Армия, выведенная Меншиковым на Альминские высоты, насчитывала до 35 тысяч бойцов, с артиллерией около ста орудий. Численность неприятеля определяли в 60 тысяч человек.
Командующий русской армией хорошо знал, что неприятель превосходит ее не только численностью, но и, что важнее, вооружением. Вся пехота у англичан, бóльшая часть у французов и даже у турок была вооружена нарезными винтовками, бьющими прицельно на тысячу шагов. А в русской армии во всех полках насчитывалось всего две тысячи штуцерных стрелков, вооруженных винтовками. Вся остальная масса русской пехоты имела старые гладкоствольные ружья с дальностью боя не больше двухсот шагов.
На что же надеялся Меншиков? Он надеялся, что, "Бог даст, дело дойдет до штыков". И до сабель, конечно. В штыковом бою пехоты и в сабельном бою кавалерии русские войска, несомненно, победят. С молитвой, чтобы дело дошло до рукопашного боя, светлейший отошел ко сну в своем шатре, поставленном у подножия телеграфной башни.
Весь день 8 сентября в Севастополь доносилась глухая канонада с севера. На телеграфные запросы бельбекский телеграф утром отвечал городскому, что альминский телеграф бездействует, затем сообщил, что пороховым дымом от канонады с моря затянуло Альминские высоты – башня телеграфа пропала во мгле.

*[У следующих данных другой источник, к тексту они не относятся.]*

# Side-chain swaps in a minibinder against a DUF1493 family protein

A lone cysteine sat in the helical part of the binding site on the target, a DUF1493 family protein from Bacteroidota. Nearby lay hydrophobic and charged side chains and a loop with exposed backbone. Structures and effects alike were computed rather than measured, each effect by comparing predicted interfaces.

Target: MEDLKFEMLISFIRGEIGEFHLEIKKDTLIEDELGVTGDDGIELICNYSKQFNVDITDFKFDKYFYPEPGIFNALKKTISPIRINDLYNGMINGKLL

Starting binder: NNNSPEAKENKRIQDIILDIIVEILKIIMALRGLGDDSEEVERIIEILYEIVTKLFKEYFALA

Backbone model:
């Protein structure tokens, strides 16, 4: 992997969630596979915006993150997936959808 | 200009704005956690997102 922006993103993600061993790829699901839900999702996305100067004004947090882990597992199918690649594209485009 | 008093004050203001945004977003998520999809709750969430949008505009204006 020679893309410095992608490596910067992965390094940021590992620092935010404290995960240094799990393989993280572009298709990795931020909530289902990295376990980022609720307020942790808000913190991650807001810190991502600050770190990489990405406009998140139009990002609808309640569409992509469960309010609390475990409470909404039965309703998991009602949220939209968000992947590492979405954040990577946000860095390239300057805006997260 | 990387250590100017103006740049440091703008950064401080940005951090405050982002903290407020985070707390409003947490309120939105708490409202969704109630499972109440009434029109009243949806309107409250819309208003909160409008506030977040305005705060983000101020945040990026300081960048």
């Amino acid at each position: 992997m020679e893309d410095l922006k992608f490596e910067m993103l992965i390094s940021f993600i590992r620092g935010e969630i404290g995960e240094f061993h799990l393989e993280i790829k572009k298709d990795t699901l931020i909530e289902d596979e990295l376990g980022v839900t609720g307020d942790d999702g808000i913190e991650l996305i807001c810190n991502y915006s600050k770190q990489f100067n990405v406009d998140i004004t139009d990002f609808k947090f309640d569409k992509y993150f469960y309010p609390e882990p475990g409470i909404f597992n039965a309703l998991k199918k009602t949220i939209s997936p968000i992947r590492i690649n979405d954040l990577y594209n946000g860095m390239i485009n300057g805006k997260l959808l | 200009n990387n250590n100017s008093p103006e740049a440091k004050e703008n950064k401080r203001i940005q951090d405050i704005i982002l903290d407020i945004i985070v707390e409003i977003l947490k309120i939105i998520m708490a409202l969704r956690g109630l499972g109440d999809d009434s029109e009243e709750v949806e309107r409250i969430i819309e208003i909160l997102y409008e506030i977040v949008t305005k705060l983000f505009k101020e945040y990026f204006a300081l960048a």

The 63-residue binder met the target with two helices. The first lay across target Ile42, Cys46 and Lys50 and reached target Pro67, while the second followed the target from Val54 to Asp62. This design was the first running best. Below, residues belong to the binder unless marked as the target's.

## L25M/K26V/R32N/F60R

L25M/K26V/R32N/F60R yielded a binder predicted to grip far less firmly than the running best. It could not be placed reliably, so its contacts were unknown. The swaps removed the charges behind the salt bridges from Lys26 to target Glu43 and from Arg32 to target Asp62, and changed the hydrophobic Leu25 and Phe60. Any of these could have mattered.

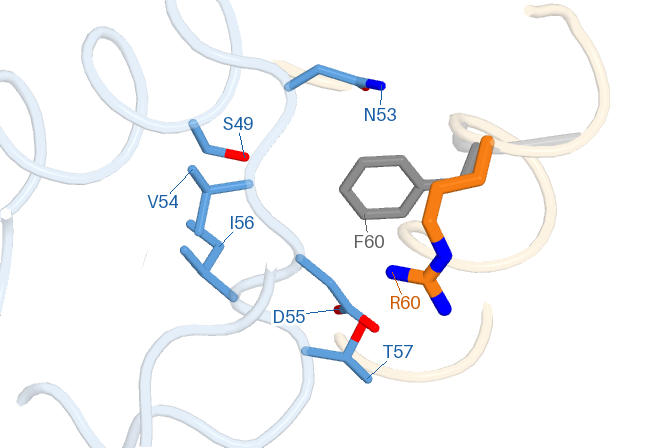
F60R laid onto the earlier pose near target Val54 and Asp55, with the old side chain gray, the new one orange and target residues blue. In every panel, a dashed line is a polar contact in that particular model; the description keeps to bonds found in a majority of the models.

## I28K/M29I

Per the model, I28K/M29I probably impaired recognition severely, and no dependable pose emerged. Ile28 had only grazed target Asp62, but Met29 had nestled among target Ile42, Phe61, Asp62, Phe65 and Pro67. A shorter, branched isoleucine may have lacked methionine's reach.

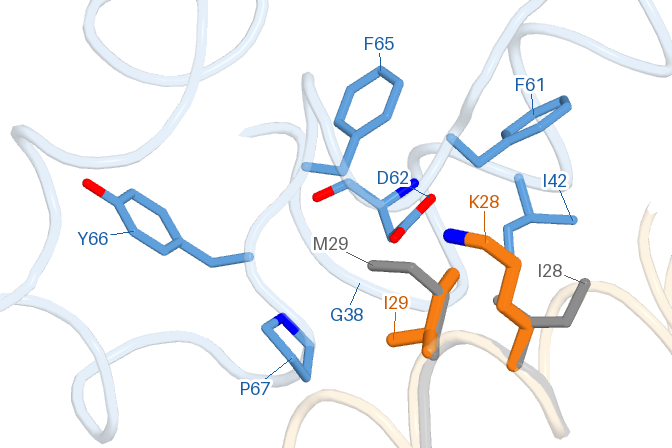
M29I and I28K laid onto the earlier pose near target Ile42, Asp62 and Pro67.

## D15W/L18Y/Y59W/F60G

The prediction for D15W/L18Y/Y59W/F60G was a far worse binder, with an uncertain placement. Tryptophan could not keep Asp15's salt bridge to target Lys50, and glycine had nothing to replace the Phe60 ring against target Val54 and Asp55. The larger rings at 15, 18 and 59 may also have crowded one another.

Целую неделю, с появлением у Севастополя неприятельского флота, город жил скрытой тревогой ожидания: что будет? Сегодня эта тревога обнаружилась. Обычно пустые среди дня пристань и бульвары наполнились разнородной толпой. На улицах люди стояли кучками. На крышах там и здесь маячили, как это бывает во время пожара, не только мальчишки, но и взрослые, перекликаясь между собой встревоженными голосами. Везде слышались разговоры. Все ждали вестей с поля сражения – их не было. От Меншикова целый день не было ни по телеграфу, ни с нарочными никаких распоряжений и известий. И даже слухов не было.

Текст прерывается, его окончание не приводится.